In the spring of 2009, the trial mesmerized Egyptians. It appeared to be a slam-dunk case. Not only had Sukkary confessed to the crime and fingered Mustafa, the evidence included recorded phone conversations between Mustafa and the hitman. The question was whether Mustafa—notwithstanding his wealth and connections—would receive a fair trial in a judicial system notoriously manipulated by an authoritarian regime.
The Mubarak regime initially placed a gag order on the trial, but after two local newspapers released details about the killing, the government instead decided to use the trial to showcase the state’s “independent” judiciary. The media affairs secretary of Mubarak’s ruling NDP, Ali Din Hilal, pointed to the indictment of Mustafa as proof that “the ruling party knows no cronyism and that nobody in Egypt is above the law.” Most Egyptians knew better, and were genuinely shocked when Mustafa and his trigger man were found guilty and sentenced to death in May 2009.

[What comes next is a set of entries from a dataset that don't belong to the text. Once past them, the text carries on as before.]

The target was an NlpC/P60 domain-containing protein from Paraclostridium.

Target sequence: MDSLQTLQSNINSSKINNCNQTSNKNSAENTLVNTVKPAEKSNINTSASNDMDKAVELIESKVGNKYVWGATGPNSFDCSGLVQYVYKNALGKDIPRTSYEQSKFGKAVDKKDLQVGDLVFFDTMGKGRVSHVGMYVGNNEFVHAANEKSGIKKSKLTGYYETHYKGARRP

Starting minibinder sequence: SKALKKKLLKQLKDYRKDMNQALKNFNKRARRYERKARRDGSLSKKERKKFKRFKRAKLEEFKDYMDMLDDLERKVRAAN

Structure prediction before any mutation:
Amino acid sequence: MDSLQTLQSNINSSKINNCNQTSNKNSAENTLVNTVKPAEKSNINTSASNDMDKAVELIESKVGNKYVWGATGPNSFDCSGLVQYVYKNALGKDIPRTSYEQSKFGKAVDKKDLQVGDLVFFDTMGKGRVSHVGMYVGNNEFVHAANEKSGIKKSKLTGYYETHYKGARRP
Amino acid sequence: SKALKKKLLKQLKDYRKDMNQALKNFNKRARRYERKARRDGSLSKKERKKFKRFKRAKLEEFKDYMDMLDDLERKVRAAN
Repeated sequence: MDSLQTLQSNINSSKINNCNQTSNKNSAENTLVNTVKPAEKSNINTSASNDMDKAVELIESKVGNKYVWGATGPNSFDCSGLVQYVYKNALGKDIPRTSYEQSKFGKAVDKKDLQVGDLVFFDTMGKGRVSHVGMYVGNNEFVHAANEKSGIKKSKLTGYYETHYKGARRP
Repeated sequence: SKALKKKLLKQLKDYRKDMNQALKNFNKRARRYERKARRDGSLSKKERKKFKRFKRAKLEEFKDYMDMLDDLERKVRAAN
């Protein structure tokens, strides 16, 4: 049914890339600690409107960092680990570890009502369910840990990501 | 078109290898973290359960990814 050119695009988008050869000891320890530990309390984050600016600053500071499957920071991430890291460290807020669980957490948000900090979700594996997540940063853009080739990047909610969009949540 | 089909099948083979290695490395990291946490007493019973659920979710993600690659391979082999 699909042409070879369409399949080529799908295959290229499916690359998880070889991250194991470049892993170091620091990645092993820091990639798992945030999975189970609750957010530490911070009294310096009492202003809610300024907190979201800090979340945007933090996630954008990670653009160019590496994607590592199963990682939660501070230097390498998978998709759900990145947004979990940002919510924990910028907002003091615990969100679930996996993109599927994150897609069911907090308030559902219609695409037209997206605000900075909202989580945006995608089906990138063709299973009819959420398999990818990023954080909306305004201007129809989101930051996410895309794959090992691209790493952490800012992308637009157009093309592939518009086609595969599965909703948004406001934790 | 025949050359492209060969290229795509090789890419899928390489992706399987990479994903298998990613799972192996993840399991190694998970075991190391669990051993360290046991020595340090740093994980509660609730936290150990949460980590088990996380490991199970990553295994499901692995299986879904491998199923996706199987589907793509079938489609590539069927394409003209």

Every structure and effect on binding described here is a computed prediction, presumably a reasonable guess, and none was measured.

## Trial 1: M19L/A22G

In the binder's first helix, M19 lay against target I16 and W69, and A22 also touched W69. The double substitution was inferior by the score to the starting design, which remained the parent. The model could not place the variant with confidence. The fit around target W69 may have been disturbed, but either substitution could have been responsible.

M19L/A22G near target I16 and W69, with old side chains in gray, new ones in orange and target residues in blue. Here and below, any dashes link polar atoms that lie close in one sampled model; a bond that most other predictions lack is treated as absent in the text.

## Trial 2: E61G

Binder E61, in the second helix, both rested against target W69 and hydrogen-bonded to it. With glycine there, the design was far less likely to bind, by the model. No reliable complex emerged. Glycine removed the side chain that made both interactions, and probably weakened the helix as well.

While the judgment against Sukkary stuck—though his sentence was subsequently commuted to life in prison—the state’s highest court soon threw out the guilty verdict for Mustafa due to alleged procedural errors. The 2010 retrial again found Mustafa guilty, but sentenced him to just 15 years. When he was released just before the Eid, Mustafa had served less than half of his term. At the time, many concluded that he was receiving special treatment due to his social status. But the fact that he was sentenced at all was nonetheless noteworthy given his connections with Egypt’s seemingly entrenched autocracy.

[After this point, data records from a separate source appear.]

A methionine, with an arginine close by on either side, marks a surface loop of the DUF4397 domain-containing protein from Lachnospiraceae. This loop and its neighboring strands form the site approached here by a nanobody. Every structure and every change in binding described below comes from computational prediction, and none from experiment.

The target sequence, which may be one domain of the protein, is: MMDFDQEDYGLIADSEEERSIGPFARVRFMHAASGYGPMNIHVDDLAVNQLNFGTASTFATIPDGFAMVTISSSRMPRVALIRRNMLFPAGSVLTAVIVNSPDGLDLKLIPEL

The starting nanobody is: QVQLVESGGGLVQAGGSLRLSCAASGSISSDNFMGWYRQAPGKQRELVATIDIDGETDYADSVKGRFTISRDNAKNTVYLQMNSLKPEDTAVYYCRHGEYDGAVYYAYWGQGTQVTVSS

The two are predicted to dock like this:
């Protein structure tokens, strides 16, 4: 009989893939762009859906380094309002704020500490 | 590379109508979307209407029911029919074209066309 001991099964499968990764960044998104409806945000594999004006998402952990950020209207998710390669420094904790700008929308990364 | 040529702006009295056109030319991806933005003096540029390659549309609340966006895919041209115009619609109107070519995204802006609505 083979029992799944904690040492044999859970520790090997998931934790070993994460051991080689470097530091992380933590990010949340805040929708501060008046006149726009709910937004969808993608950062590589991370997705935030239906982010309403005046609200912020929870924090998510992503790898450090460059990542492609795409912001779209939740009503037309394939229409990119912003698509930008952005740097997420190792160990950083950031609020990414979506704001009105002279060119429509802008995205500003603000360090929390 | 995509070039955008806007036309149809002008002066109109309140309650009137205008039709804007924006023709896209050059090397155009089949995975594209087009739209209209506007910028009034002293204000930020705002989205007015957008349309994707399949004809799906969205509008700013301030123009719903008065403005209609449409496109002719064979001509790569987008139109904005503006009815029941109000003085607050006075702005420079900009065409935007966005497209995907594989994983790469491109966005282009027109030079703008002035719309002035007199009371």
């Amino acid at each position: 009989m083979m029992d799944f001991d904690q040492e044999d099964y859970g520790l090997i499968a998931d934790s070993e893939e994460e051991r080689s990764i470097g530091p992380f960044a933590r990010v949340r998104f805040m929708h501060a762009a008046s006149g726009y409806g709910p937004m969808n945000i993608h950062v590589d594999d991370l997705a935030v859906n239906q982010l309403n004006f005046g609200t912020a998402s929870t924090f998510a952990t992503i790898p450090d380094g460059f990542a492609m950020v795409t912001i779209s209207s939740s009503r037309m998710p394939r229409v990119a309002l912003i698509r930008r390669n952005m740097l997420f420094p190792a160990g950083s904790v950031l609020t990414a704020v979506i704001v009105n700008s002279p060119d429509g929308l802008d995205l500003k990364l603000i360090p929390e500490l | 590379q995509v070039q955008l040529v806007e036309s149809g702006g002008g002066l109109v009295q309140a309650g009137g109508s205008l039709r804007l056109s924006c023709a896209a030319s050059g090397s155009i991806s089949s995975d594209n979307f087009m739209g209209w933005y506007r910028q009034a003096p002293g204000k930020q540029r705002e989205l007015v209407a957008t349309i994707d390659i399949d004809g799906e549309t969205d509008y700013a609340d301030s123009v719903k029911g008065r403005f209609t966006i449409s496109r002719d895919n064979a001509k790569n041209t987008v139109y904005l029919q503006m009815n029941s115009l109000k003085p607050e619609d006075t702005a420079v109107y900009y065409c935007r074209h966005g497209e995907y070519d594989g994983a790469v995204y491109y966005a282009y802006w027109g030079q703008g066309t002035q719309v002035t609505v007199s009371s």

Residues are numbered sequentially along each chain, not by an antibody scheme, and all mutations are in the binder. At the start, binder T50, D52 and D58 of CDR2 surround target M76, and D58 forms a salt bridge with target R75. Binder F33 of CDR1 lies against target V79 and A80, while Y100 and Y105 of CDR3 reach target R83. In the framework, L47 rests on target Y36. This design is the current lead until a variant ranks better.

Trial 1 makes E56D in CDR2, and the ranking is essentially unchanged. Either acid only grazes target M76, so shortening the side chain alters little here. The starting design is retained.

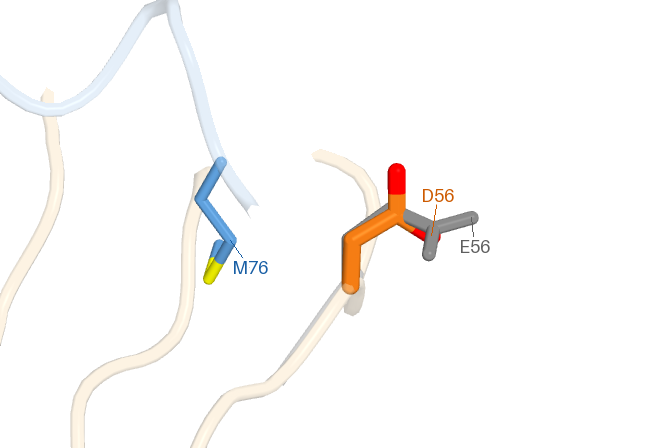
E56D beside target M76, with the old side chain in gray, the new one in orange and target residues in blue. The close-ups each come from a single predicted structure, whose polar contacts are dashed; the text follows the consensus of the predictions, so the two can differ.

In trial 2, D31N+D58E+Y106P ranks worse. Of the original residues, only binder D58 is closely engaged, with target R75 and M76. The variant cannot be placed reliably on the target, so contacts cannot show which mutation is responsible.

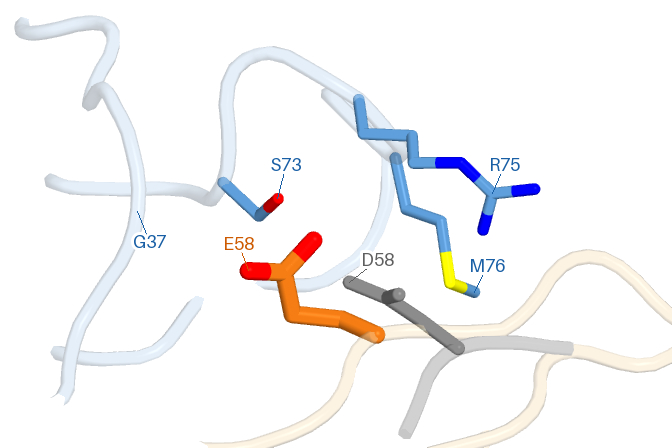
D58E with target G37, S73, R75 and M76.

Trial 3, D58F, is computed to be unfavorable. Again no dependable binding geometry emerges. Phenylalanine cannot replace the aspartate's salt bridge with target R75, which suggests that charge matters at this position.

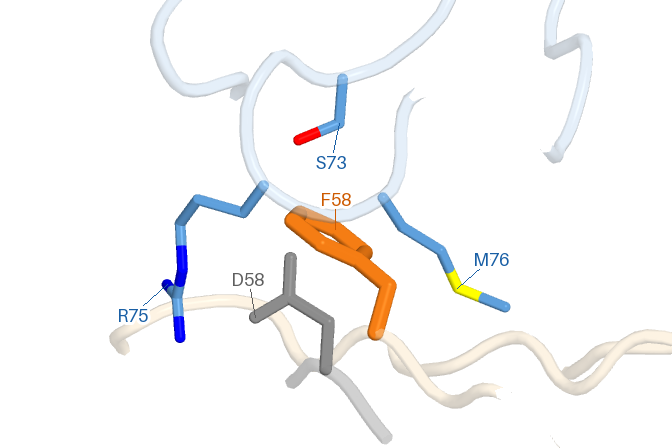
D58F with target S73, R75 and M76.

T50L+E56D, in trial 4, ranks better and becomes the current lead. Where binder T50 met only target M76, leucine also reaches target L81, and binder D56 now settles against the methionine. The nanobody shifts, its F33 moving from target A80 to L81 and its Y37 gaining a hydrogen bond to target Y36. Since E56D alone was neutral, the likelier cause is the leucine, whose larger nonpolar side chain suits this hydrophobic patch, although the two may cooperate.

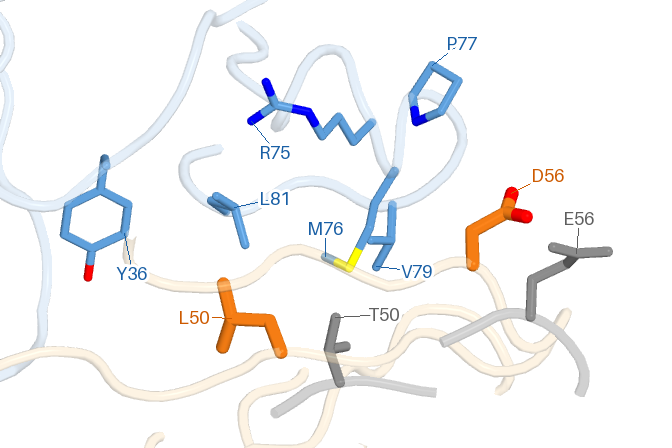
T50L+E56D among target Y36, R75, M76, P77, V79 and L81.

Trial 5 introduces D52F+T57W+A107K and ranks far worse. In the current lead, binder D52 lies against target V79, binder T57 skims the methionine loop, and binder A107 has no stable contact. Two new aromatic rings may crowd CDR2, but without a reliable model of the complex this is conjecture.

Since his incarceration, there have been two uprisings and four regime changes, but media interest in Mustafa’s story has nonetheless persisted. On several occasions, Mustafa reportedly appealed for his release based on alleged medical conditions, but those appeals were denied. Meanwhile, his company, the Talat Mustafa Group (TMG), was sued for various indiscretions regarding its $3 billion Madinady (“My City”) project. TMG reportedly purchased land from the state for a gated community and golf course along Cairo’s ring road for nearly $1 billion under market value, a sweetheart deal for a regime associate. The legal proceedings caused shares in TMG stock to plummet by nearly 10 percent.

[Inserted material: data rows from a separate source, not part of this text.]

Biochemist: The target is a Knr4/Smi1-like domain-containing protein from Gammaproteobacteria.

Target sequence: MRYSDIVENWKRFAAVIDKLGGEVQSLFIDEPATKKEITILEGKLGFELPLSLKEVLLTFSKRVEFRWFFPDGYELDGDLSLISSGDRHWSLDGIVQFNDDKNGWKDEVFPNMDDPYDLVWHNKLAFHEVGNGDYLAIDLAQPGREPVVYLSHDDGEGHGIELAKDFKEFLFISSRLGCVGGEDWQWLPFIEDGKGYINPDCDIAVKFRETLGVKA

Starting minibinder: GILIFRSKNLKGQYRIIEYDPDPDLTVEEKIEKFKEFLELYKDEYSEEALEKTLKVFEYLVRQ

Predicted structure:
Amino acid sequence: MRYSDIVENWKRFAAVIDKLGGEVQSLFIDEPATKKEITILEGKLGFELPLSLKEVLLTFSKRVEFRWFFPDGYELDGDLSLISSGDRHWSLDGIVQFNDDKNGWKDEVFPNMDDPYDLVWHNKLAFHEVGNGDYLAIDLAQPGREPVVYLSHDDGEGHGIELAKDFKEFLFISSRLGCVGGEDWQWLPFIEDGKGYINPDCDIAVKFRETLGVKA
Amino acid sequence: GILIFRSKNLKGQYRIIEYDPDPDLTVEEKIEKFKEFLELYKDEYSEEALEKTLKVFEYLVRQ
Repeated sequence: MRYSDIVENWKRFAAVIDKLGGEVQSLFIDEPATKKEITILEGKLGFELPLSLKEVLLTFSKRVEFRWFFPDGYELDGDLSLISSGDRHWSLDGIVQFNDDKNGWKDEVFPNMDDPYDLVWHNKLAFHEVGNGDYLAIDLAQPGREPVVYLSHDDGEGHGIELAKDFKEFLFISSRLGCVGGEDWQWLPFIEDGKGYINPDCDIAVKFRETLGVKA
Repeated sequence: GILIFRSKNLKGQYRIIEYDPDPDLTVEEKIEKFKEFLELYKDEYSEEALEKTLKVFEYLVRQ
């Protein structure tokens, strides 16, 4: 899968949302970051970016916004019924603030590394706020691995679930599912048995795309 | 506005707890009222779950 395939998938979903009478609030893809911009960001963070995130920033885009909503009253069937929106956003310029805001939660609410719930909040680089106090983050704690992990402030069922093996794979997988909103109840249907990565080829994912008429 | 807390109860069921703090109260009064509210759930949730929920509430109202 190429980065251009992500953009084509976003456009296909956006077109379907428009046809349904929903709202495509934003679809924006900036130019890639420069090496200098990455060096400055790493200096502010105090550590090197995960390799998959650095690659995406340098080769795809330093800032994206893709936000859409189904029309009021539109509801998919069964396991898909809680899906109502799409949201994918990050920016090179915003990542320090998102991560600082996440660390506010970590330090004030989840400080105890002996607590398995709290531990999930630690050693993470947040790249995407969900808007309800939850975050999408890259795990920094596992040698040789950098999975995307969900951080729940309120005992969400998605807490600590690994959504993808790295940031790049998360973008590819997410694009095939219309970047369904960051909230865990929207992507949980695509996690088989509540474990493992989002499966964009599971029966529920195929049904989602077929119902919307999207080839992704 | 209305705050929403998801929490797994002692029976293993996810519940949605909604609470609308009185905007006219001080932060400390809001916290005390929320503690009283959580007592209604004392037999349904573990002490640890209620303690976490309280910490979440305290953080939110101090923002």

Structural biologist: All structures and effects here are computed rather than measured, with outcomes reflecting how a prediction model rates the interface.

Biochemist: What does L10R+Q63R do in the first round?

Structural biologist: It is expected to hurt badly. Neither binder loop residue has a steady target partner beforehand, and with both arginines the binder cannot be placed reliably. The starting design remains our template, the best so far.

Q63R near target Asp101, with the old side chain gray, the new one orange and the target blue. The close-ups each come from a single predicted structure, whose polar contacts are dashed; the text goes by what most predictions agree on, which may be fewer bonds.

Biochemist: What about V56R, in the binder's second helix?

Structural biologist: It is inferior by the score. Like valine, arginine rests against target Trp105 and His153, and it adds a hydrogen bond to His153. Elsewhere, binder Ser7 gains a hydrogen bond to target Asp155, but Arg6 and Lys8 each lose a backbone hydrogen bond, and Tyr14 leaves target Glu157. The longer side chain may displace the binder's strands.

After his release, however, the value of TMG stock surged by nearly 15 percent. Was this business-friendly signal what Sisi had in mind when he released Mustafa? Perhaps. Egypt’s business community, which strongly supported the July 2013 overthrow of Muslim Brotherhood leader Mohamed Morsi and backed Sisi’s presidential bid a year later, remains an important constituency for the Egyptian government. Or was the pardon a signal to the Egyptian judiciary, which has at times been at odds with Sisi? Or maybe it was simply a holiday goodwill gesture to a figure who, if the reports are accurate, has suffered medically in prison.
Nobody knows, which is par for the course in Egypt. Indeed, one of the most persistent features of Egyptian decision-making through all the turmoil of recent years has been opacity. Seven years after the revolution, Mustafa’s release represents business as usual in Cairo.